▶ **DIRECTIONS FOR THIS TASK**
Look through the records and report how many lines include the word "contacts", with no other words.

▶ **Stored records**
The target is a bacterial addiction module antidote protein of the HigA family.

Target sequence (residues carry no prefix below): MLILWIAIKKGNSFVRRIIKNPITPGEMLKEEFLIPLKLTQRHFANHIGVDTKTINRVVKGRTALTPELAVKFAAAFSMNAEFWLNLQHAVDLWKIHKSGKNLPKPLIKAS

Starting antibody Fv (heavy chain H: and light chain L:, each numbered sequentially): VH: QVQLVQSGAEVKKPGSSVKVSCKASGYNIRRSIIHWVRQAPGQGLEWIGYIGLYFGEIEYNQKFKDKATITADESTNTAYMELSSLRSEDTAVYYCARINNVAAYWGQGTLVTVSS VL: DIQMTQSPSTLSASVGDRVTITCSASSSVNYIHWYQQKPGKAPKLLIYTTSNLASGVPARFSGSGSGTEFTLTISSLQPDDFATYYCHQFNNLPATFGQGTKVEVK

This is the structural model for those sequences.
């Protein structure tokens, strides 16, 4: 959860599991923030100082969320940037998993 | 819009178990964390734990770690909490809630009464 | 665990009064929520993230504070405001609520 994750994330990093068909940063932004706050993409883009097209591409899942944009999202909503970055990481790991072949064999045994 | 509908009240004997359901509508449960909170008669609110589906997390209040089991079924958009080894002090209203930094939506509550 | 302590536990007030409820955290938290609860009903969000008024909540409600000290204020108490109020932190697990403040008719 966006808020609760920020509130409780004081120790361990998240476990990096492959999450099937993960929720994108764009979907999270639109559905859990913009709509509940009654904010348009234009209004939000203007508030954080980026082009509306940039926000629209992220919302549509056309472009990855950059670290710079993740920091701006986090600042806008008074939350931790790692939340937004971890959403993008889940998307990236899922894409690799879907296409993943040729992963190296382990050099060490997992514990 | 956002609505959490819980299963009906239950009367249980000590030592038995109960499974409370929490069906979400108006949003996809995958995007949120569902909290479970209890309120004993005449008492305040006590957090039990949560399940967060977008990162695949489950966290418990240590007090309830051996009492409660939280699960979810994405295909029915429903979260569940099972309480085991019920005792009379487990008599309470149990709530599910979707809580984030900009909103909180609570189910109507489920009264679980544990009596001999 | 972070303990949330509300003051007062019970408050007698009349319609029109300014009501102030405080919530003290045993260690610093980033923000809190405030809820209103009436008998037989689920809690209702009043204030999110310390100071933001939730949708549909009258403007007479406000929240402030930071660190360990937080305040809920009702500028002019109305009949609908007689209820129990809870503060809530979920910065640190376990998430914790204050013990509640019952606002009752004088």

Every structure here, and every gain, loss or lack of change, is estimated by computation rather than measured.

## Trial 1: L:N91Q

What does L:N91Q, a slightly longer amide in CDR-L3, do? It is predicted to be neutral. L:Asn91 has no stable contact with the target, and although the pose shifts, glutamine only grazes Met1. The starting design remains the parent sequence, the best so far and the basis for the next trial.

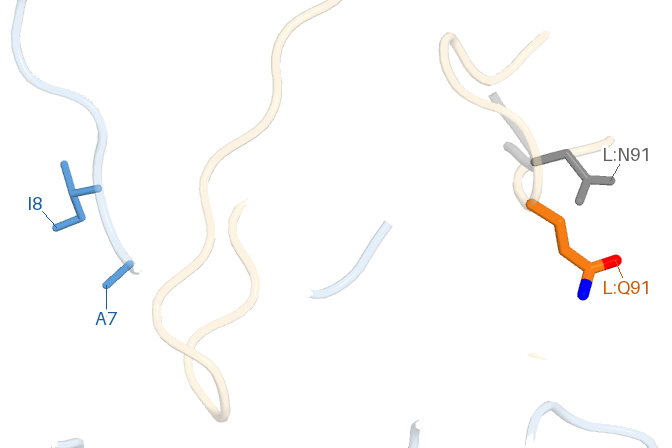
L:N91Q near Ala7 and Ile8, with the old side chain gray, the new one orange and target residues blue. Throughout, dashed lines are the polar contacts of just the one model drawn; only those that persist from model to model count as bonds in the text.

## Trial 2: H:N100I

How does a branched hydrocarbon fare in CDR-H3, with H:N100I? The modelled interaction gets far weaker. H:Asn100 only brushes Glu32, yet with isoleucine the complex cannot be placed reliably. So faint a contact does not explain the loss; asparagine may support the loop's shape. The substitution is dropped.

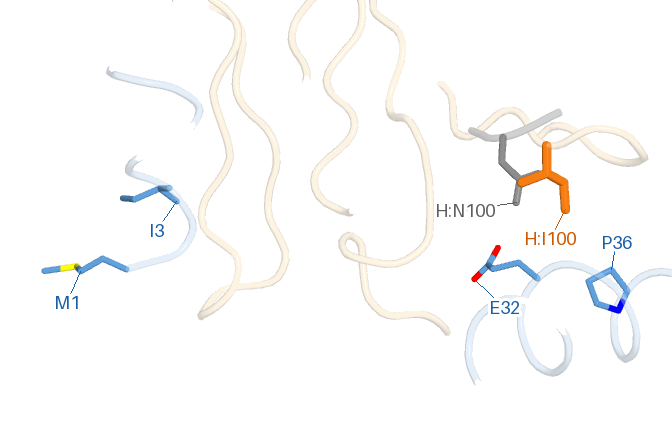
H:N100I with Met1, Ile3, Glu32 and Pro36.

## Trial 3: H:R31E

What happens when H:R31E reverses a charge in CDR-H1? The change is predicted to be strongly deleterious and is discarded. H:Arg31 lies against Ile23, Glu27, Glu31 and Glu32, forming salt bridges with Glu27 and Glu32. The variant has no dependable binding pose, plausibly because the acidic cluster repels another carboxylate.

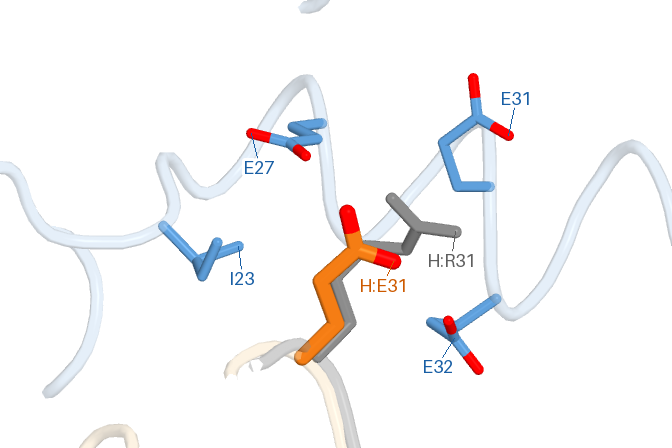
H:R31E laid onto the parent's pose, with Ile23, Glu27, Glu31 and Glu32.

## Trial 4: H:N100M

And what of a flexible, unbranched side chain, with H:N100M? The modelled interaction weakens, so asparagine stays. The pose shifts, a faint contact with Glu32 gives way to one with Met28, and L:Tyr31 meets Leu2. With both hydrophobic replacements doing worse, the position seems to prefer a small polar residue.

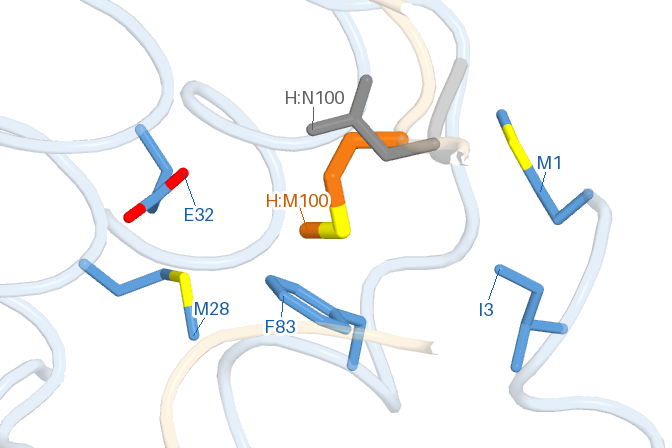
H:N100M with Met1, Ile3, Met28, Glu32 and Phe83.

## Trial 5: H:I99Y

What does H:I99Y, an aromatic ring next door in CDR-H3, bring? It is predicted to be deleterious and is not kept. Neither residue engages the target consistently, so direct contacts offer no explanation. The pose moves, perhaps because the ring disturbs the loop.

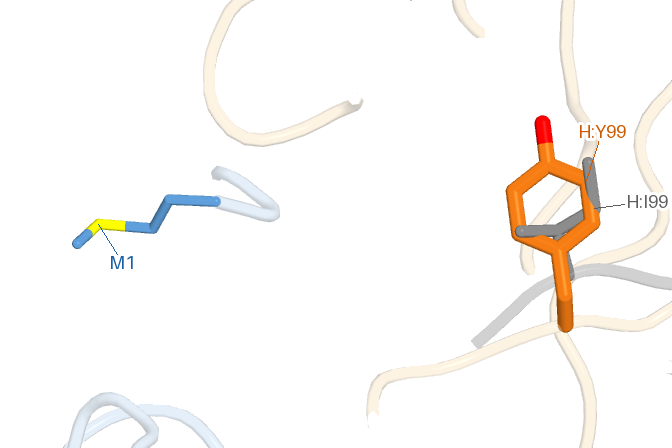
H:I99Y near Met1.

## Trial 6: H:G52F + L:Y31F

▶ **TASK RESULT**
2